The European People’s Party (EPP) has unveiled proposals for even sharper reductions to the European Commission’s Omnibus initiative, which seeks to simplify the EU’s sustainability reporting regulations.
According to ESG Today, Jörgen Warborn, Parliament’s Omnibus rapporteur from the EPP, published draft amendments that could significantly lower the number of companies subject to reporting obligations.
The European Commission initially presented the Omnibus proposal in February, aiming to ease compliance burdens under key regulations such as the Corporate Sustainability Reporting Directive (CSRD), the Corporate Sustainability Due Diligence Directive (CSDDD), the Taxonomy Regulation, and the Carbon Border Adjustment Mechanism (CBAM). A central feature of the proposal was raising the CSRD threshold from 250 to 1,000 employees, exempting roughly 80% of companies from mandatory sustainability reporting.

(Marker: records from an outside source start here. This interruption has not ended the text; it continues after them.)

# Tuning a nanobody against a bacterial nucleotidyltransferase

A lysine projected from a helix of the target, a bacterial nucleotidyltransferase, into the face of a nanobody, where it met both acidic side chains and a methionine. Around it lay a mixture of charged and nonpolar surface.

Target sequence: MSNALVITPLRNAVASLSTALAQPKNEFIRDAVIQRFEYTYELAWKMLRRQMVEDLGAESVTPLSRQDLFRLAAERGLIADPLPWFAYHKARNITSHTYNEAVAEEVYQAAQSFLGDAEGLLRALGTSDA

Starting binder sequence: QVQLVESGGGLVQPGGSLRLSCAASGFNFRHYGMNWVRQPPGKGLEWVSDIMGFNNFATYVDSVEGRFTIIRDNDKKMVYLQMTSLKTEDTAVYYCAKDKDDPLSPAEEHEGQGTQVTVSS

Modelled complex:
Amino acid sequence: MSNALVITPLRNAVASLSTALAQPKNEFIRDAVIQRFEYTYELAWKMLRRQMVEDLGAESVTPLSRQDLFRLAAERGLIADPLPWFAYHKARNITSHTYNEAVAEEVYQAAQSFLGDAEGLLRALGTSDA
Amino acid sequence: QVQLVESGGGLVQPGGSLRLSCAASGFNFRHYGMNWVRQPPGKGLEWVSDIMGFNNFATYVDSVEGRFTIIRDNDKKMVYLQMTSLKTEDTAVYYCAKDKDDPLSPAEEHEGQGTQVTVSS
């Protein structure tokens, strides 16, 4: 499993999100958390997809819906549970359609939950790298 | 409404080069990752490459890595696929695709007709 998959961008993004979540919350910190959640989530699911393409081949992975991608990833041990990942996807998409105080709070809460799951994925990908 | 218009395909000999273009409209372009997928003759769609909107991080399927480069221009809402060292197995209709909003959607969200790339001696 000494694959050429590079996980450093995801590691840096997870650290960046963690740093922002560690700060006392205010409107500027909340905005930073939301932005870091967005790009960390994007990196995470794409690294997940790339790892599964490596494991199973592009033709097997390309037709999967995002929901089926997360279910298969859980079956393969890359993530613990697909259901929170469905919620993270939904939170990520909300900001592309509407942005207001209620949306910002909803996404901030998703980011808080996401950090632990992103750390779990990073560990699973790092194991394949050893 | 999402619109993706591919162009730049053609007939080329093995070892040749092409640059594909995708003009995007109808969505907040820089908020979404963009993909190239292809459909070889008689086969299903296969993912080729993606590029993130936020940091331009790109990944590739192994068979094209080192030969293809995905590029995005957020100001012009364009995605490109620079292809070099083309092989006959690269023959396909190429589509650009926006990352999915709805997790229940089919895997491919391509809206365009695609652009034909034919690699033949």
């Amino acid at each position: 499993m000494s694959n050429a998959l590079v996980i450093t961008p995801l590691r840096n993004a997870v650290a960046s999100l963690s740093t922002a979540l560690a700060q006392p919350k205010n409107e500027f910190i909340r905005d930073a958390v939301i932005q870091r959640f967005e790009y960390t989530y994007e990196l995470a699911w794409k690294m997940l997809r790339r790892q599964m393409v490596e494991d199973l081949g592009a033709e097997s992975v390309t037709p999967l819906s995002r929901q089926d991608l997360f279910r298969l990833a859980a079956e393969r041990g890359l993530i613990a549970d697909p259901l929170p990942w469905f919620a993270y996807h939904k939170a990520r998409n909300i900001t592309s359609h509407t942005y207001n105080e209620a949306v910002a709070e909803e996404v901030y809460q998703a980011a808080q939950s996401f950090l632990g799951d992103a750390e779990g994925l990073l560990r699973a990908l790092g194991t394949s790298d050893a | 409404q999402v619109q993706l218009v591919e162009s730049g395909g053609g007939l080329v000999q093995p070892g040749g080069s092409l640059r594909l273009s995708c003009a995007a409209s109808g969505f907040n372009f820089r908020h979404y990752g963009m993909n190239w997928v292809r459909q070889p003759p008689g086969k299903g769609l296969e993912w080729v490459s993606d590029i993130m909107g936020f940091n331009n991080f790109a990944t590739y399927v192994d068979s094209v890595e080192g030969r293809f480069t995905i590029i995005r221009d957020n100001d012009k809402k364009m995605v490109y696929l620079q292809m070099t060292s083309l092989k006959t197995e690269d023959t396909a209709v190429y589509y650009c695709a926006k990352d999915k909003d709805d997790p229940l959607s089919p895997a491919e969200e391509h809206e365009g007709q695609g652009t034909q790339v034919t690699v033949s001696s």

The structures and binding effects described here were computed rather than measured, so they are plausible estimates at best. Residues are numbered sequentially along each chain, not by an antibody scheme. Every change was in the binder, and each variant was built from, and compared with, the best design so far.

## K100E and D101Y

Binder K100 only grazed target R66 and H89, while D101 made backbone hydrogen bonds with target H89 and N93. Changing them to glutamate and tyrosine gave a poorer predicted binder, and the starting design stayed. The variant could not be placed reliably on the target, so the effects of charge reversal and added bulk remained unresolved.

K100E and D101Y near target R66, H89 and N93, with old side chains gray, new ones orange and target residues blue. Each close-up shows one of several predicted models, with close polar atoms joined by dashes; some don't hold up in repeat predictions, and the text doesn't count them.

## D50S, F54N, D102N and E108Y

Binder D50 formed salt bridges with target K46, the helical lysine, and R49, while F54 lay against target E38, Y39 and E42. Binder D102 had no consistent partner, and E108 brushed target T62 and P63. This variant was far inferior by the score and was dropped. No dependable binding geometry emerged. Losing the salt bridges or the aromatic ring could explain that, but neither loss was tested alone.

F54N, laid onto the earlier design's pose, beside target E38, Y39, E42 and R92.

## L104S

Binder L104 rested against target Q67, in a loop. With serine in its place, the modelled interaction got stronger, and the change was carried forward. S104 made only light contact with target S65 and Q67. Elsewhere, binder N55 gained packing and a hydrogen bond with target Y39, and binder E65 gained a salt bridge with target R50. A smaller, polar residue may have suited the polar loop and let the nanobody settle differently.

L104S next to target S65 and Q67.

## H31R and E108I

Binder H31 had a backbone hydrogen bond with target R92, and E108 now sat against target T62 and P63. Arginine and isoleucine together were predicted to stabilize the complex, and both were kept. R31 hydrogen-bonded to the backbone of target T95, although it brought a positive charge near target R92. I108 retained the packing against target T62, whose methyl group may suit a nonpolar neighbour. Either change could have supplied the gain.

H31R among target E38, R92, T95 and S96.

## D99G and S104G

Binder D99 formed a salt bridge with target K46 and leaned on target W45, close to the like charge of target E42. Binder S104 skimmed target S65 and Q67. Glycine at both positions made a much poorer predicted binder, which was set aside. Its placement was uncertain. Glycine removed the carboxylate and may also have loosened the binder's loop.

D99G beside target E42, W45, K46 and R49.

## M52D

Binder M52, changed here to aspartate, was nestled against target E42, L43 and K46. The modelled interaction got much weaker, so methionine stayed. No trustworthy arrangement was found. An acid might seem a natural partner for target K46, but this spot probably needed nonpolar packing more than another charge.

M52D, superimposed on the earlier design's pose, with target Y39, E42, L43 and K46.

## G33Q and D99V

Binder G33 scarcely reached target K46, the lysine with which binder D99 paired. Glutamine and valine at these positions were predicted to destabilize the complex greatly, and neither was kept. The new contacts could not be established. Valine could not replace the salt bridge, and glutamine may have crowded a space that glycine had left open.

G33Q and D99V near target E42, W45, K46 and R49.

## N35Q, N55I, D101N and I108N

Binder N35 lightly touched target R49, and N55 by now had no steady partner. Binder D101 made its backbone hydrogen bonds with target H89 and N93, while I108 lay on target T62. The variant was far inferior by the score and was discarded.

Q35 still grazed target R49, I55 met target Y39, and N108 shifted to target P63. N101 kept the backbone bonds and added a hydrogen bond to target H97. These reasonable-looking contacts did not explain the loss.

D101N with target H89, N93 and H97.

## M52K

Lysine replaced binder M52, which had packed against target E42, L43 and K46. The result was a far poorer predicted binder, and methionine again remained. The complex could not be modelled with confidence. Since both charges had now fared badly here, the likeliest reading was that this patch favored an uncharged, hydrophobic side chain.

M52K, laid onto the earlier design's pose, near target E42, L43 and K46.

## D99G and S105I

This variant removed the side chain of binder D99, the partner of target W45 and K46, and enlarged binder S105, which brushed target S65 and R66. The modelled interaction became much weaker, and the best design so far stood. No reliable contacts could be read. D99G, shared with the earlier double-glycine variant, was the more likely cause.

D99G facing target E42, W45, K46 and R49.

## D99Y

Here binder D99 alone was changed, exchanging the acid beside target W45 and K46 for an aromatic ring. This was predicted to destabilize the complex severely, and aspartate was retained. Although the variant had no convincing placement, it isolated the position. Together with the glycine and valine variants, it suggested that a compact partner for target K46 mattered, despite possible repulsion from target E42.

However, the EPP draft goes further, recommending the CSRD and CSDDD apply only to companies with over 3,000 employees and annual revenues exceeding €450m. This move would substantially reduce the scope of firms required to conduct detailed sustainability and due diligence reporting across the EU.
The draft also retains measures aimed at alleviating reporting burdens on smaller companies. It keeps the Voluntary Standards for SMEs (VSME) but raises the small company threshold to 3,000 employees. For value chain disclosures, companies would not be penalised if data cannot be obtained. Instead, firms would be allowed to explain the steps they took to gather information, why it was unavailable, and outline future plans for obtaining it. For supply chain due diligence, smaller companies would only be expected to use information that is “reasonably available”, unless specific adverse impacts are identified.
Another significant revision from the EPP eliminates the mandatory requirement for climate transition plans. Under the new draft, companies would only need to disclose transition plans if they have voluntarily established one. Furthermore, the draft removes provisions that allowed individual member states to introduce stricter national due diligence rules in areas such as emerging risks linked to new products or services.
The proposed amendments are likely to complicate negotiations within Parliament. Initial debates held in March already revealed wide divisions, with some lawmakers advocating for the complete removal of the CSRD and CSDDD, while others oppose any substantial reduction in reporting obligations.